**YOUR ASSIGNMENT**
If pictures appear in the lines below, skip them and copy exactly the lines from the one containing "Another mutant carried" through the one containing "## Around the acidic loops", and nothing else.

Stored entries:
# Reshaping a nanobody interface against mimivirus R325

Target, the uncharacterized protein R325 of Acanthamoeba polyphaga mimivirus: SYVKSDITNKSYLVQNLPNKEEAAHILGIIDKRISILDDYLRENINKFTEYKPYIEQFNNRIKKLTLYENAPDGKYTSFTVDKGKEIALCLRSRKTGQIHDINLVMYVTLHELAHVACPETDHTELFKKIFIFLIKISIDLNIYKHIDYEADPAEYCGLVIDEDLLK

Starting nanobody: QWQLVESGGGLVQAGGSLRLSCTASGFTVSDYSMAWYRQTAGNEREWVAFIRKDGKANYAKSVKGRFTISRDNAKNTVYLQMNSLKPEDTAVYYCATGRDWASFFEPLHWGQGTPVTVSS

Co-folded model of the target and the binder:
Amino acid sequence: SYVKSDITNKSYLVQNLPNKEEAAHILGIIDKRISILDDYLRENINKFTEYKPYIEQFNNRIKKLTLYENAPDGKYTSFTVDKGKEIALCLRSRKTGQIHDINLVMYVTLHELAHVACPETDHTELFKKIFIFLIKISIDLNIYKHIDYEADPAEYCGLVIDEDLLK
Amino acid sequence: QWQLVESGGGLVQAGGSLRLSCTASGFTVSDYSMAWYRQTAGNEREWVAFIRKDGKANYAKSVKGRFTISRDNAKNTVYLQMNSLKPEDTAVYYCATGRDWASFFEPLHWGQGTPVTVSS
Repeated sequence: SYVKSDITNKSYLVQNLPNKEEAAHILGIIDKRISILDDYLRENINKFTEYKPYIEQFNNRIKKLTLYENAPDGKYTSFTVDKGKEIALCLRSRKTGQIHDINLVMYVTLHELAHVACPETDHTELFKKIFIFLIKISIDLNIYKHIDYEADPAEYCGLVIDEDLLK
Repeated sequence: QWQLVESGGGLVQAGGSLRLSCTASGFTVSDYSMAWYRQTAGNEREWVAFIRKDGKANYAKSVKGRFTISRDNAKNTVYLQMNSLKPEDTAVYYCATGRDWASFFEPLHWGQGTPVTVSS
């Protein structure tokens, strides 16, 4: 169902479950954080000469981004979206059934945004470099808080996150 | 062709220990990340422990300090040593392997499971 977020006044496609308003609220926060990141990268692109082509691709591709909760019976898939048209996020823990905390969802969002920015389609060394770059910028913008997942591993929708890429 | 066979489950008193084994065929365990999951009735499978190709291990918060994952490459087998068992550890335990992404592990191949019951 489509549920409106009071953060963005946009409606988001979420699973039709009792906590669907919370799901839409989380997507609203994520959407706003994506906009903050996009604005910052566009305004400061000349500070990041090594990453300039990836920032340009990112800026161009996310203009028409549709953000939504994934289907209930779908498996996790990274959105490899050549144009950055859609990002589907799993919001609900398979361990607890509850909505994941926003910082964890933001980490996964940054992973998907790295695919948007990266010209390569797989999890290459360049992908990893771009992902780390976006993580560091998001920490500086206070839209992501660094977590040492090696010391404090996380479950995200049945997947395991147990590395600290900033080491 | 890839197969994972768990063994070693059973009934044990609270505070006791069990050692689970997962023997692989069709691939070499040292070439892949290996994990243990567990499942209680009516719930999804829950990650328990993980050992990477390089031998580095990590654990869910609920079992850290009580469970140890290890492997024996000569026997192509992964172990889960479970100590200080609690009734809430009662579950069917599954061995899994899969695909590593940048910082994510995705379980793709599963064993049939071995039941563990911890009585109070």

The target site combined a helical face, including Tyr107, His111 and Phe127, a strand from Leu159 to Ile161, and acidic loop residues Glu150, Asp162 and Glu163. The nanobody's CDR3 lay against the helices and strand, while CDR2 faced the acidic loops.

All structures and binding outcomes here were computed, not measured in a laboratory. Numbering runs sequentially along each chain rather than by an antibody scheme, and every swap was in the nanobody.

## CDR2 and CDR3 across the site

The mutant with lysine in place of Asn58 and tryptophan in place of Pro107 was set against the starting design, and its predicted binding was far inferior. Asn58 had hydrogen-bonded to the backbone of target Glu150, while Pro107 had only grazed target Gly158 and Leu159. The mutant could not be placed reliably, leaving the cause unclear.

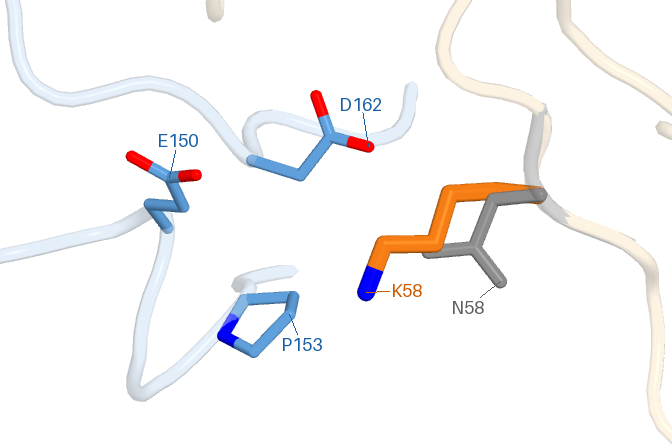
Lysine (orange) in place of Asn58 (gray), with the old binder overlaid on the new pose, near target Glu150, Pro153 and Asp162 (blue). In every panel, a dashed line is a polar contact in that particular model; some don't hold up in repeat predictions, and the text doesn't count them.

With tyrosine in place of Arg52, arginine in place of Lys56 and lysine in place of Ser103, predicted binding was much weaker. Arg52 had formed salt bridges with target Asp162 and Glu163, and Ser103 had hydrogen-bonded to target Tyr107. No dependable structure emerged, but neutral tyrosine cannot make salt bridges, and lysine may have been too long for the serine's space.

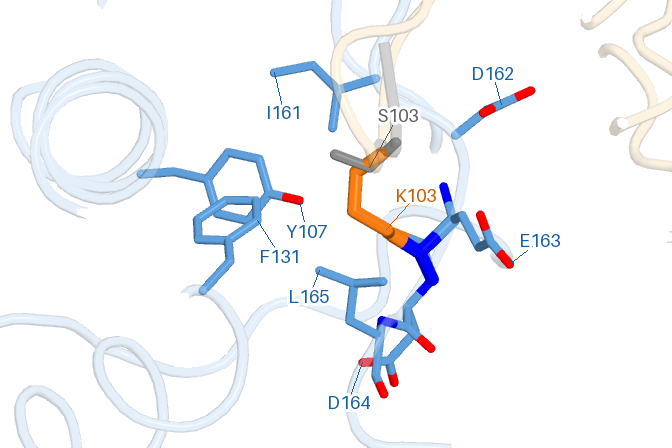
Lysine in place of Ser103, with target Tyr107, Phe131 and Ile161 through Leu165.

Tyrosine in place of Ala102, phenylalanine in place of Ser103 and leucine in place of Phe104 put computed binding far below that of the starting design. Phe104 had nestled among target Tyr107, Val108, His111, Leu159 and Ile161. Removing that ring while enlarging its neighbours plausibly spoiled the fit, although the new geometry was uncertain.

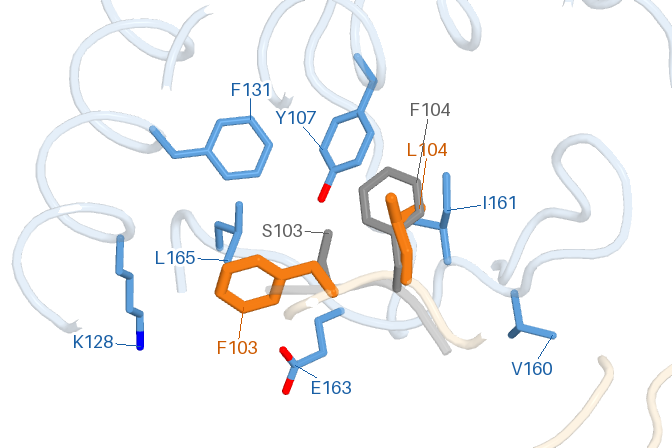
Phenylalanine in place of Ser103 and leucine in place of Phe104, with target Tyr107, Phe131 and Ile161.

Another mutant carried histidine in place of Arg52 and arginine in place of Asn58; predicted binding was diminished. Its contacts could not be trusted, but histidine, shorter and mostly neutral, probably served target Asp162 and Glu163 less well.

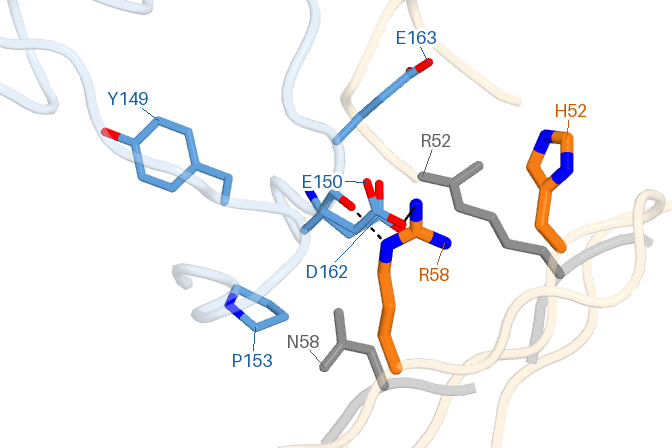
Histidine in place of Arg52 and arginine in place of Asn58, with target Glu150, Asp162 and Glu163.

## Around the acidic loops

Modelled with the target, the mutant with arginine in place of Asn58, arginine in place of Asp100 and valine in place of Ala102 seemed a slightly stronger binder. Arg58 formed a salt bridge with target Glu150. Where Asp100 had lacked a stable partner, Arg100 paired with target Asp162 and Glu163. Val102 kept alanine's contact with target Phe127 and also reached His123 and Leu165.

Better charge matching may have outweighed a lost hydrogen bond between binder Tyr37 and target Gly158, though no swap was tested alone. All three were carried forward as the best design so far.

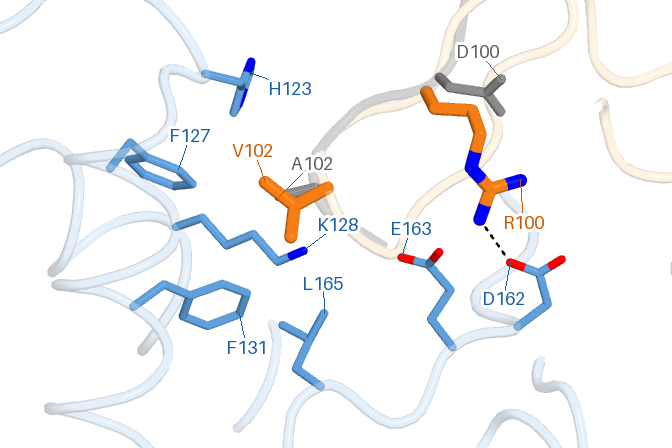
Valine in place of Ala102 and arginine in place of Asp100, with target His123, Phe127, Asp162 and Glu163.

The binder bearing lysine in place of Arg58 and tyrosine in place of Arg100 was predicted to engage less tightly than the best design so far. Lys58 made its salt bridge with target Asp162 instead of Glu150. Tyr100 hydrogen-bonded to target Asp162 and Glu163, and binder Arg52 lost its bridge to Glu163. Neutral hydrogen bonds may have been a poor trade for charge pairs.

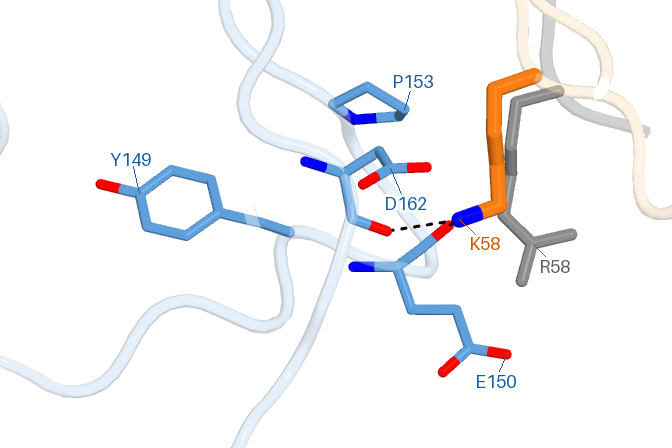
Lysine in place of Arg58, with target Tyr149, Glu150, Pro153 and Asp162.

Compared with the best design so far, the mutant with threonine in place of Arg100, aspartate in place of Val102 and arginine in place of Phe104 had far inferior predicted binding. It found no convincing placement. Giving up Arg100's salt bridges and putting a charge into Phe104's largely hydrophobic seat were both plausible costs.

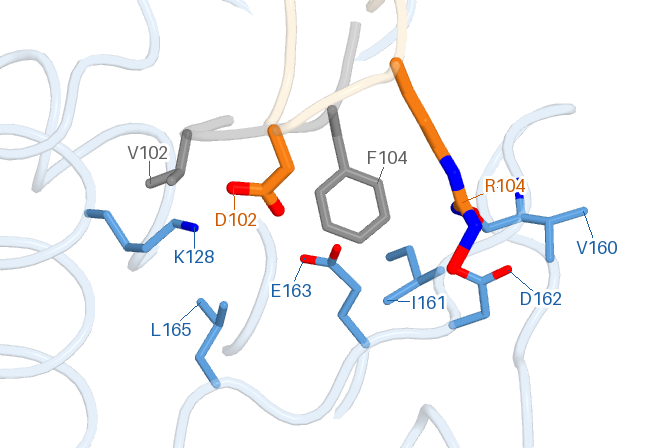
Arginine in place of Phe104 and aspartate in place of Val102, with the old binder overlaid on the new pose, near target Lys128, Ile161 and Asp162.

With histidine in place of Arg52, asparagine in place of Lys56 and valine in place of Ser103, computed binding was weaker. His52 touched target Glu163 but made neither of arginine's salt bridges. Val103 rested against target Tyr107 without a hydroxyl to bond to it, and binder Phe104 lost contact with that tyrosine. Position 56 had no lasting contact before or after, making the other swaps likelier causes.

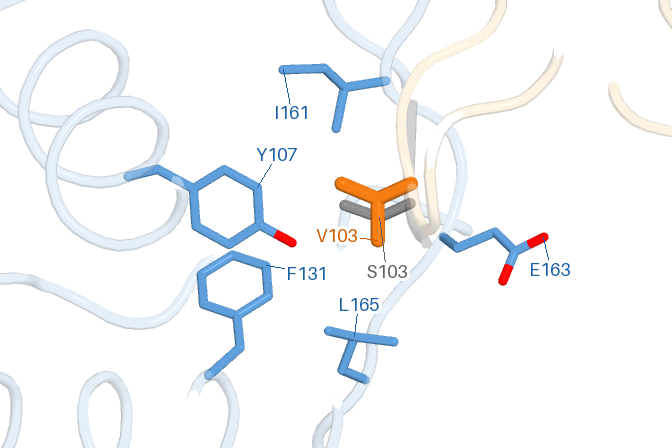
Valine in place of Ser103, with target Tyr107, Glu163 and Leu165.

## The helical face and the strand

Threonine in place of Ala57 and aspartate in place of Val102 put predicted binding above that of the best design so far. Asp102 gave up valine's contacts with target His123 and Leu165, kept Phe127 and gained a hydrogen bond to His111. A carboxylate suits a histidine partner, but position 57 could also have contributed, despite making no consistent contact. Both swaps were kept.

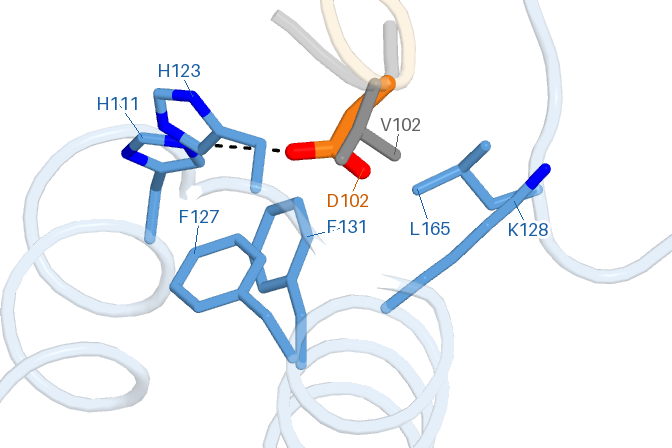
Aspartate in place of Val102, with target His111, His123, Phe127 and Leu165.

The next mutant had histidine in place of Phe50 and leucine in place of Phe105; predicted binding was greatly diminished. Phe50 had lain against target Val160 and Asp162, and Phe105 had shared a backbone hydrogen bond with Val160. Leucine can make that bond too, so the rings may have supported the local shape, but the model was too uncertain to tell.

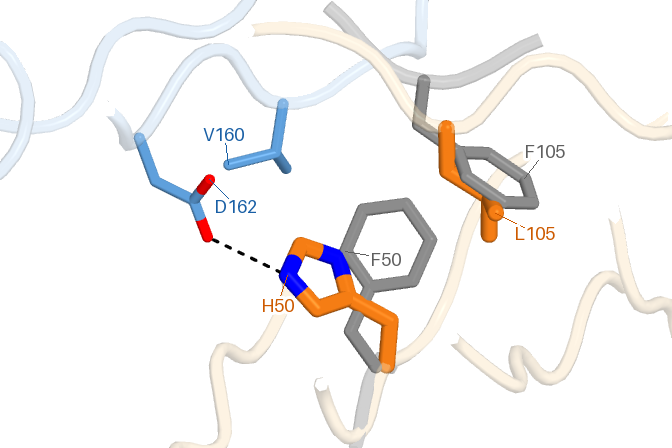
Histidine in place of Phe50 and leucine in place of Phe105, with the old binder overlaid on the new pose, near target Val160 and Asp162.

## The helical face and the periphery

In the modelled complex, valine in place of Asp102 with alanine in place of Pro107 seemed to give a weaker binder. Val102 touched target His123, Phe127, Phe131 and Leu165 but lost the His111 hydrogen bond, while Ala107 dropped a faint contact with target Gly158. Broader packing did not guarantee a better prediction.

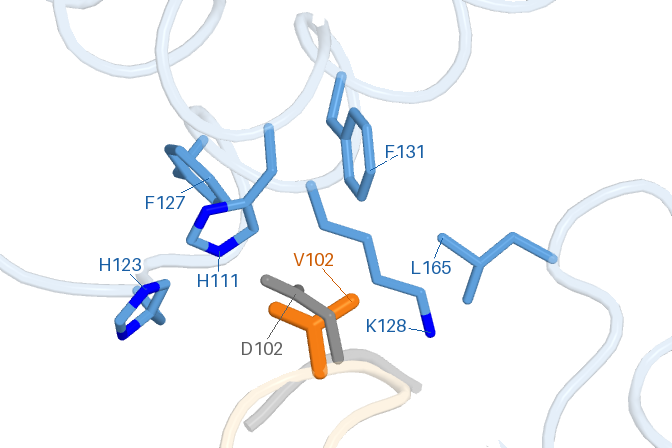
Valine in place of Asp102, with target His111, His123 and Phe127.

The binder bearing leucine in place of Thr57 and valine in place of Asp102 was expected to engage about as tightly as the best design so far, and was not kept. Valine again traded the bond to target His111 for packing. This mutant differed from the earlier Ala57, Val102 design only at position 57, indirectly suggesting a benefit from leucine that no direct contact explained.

==

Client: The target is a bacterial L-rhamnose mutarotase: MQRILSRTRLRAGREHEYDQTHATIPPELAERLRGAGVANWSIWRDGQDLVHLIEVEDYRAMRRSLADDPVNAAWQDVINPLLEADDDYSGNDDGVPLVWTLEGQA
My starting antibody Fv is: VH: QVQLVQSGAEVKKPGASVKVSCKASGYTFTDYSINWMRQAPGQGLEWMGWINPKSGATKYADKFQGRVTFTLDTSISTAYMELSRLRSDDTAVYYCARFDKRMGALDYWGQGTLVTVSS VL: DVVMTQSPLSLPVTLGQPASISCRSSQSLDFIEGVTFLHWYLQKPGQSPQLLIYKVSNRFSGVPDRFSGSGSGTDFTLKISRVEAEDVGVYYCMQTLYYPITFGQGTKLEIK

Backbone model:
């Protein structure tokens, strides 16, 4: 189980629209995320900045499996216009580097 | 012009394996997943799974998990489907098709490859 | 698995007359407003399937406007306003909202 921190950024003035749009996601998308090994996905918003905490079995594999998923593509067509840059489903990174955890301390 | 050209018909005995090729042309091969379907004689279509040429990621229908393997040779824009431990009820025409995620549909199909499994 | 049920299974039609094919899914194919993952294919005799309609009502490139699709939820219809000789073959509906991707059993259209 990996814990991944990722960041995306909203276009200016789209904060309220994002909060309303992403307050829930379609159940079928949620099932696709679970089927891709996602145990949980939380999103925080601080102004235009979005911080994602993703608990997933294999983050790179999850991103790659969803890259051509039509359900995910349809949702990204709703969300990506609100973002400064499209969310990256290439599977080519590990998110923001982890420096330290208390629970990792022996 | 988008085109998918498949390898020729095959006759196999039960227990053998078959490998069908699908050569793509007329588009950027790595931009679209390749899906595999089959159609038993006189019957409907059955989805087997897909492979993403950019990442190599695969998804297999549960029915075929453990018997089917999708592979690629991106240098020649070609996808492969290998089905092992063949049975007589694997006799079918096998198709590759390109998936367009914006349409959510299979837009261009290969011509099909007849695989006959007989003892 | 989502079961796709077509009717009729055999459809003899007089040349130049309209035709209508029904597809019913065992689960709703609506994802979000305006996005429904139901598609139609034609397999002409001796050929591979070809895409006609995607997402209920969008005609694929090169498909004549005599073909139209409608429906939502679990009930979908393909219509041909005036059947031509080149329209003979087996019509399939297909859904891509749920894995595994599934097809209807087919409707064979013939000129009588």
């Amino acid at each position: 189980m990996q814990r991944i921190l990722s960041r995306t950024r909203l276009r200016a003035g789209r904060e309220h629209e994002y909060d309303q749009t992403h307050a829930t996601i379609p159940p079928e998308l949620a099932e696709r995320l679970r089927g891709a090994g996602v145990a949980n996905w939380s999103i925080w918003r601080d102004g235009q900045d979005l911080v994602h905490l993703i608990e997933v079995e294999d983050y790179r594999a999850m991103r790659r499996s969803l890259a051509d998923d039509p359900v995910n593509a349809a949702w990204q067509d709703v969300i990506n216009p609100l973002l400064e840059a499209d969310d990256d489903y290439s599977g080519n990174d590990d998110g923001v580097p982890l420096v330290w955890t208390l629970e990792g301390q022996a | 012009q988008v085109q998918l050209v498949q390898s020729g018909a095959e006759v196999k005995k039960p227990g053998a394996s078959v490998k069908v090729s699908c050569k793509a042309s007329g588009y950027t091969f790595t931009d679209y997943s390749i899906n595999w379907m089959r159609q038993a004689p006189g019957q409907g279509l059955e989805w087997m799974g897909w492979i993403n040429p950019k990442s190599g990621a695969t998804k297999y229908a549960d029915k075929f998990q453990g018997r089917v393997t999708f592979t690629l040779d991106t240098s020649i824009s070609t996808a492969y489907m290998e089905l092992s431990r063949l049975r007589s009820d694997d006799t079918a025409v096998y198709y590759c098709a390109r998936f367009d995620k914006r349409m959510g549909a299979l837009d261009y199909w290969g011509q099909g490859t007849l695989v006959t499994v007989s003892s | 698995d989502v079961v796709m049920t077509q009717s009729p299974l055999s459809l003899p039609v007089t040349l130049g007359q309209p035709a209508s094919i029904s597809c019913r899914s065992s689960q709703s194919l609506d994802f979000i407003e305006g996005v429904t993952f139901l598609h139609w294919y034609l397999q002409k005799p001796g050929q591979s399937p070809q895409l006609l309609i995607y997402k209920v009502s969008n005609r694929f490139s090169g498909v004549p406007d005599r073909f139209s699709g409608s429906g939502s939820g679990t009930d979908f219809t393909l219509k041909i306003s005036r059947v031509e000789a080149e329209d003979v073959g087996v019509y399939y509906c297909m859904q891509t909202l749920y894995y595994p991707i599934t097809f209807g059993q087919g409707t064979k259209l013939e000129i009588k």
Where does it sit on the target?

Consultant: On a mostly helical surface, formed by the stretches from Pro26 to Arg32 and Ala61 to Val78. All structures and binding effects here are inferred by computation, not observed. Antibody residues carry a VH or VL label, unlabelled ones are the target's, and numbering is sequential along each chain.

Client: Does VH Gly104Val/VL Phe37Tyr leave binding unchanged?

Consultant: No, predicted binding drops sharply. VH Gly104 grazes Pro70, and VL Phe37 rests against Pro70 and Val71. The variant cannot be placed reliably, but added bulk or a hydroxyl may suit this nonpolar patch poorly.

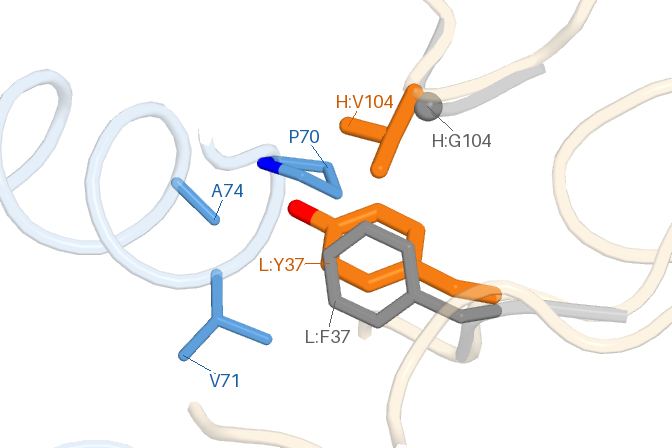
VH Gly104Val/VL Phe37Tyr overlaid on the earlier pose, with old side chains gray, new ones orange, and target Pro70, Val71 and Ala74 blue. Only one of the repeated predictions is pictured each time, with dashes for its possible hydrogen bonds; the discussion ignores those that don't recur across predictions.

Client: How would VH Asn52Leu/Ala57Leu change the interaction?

**FINAL ANSWER**
Another mutant carried histidine in place of Arg52 and arginine in place of Asn58; predicted binding was diminished. Its contacts could not be trusted, but histidine, shorter and mostly neutral, probably served target Asp162 and Glu163 less well.

Histidine in place of Arg52 and arginine in place of Asn58, with target Glu150, Asp162 and Glu163.

## Around the acidic loops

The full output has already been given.